Rejection of climate science by garden variety ideological obsessives is driven by their deep hatred of the green movement. No matter how much the evidence mounts they are compelled to continue with the dishonest charade for which they seem to expect a special dispensation.
Sorry, meant to say “raw” data
You should be sorry for posting garbage here in the first place.
Wjax–fraudulent adjustments? Seriously?
All this bruha about something Tony Heller, aka Steven Goddard wrote?
The wanker who also wrote that it snows CO2 at the top of the Antarctic ice dome?
The wanker who also wrote that the reason Lake Super is cold is that it “remembers” the last ice age?
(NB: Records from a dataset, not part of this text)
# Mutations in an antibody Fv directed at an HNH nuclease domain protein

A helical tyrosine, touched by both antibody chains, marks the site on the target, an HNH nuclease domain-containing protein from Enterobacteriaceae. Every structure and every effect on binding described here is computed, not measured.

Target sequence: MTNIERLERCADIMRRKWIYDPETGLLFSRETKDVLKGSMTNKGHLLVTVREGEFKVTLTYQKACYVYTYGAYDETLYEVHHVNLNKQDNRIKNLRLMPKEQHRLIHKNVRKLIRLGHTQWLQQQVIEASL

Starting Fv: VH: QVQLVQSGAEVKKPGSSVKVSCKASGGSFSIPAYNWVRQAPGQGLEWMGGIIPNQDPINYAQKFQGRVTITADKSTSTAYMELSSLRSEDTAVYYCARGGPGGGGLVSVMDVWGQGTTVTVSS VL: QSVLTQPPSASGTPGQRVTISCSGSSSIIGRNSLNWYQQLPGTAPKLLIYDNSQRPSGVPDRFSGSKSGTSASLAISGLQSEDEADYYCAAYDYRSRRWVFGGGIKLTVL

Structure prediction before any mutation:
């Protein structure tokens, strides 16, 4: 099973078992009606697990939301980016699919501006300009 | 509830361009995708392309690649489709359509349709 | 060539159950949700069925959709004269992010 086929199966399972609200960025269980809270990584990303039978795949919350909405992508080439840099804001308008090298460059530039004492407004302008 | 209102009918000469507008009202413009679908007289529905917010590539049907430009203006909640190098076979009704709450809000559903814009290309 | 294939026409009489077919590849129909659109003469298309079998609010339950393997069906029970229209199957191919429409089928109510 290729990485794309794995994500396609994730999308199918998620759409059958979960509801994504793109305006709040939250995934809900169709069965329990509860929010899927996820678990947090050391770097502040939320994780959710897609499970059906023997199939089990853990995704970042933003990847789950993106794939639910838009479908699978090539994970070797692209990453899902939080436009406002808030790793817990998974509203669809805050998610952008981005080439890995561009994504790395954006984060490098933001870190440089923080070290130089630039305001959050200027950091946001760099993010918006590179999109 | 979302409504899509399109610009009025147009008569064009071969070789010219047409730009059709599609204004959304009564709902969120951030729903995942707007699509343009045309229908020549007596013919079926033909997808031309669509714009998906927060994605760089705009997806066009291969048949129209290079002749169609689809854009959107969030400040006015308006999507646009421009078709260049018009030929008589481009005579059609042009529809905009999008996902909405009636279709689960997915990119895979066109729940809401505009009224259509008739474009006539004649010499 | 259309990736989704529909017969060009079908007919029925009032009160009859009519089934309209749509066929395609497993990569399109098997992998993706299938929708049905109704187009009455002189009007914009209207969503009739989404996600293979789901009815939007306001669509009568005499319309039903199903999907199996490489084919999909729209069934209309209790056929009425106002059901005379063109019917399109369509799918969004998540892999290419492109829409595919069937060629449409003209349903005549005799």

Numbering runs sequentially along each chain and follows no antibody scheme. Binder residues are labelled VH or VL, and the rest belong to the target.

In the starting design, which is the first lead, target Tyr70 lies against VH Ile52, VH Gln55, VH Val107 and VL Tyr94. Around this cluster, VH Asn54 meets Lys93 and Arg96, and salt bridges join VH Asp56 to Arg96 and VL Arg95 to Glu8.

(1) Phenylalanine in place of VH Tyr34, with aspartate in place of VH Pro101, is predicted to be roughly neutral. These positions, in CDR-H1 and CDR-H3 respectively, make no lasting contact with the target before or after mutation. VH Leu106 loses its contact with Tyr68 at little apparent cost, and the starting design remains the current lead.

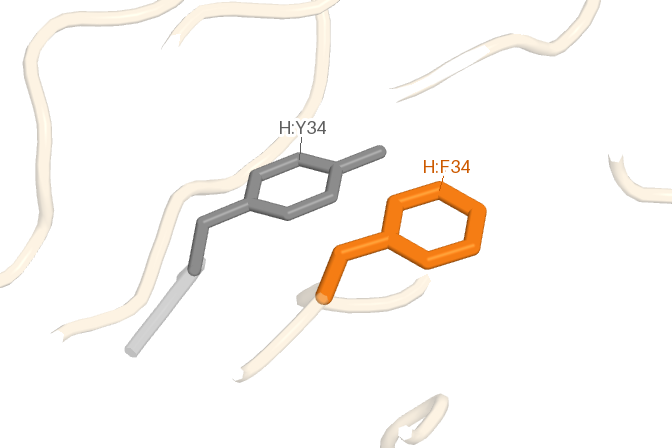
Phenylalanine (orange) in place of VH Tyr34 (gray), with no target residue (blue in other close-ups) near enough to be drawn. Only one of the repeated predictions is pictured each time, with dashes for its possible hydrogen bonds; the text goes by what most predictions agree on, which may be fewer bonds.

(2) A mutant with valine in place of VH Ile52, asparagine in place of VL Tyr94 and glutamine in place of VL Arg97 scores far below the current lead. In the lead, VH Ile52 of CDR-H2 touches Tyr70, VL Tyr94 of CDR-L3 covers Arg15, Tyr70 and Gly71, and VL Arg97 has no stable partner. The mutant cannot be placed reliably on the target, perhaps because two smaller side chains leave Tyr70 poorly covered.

And Wajax, you have much more to be sorry for than mistyping the word raw.
Yep, *that* guy…
Also the guy who so spectacularly miscalled the end of the 2012 melt season–and as resolutely refused to own the gaffe. Only “pop-sci”–is he still operating?–is so ‘immune’ to error.
Who’s the patron saint of patience-with-wackos?
A relative of Cassandra’s, I think.
This will bring them out in force:
Quantifying expert consensus against the existence of a secret, large-scale atmospheric spraying program
Christine Shearer1,2, Mick West3, Ken Caldeira4 and Steven J Davis1,2
Published 10 August 2016 • © 2016 IOP Publishing Ltd
Environmental Research Letters, Volume 11, Number 8
I just saw this being posted. I suspect it has been set up to be insoluble with the available information, but don’t have the stats background to debunk it.
[Response: Yes, it was set up to be insoluble, using a ridiculous model to generate the series — one which does not emulate temperature data.]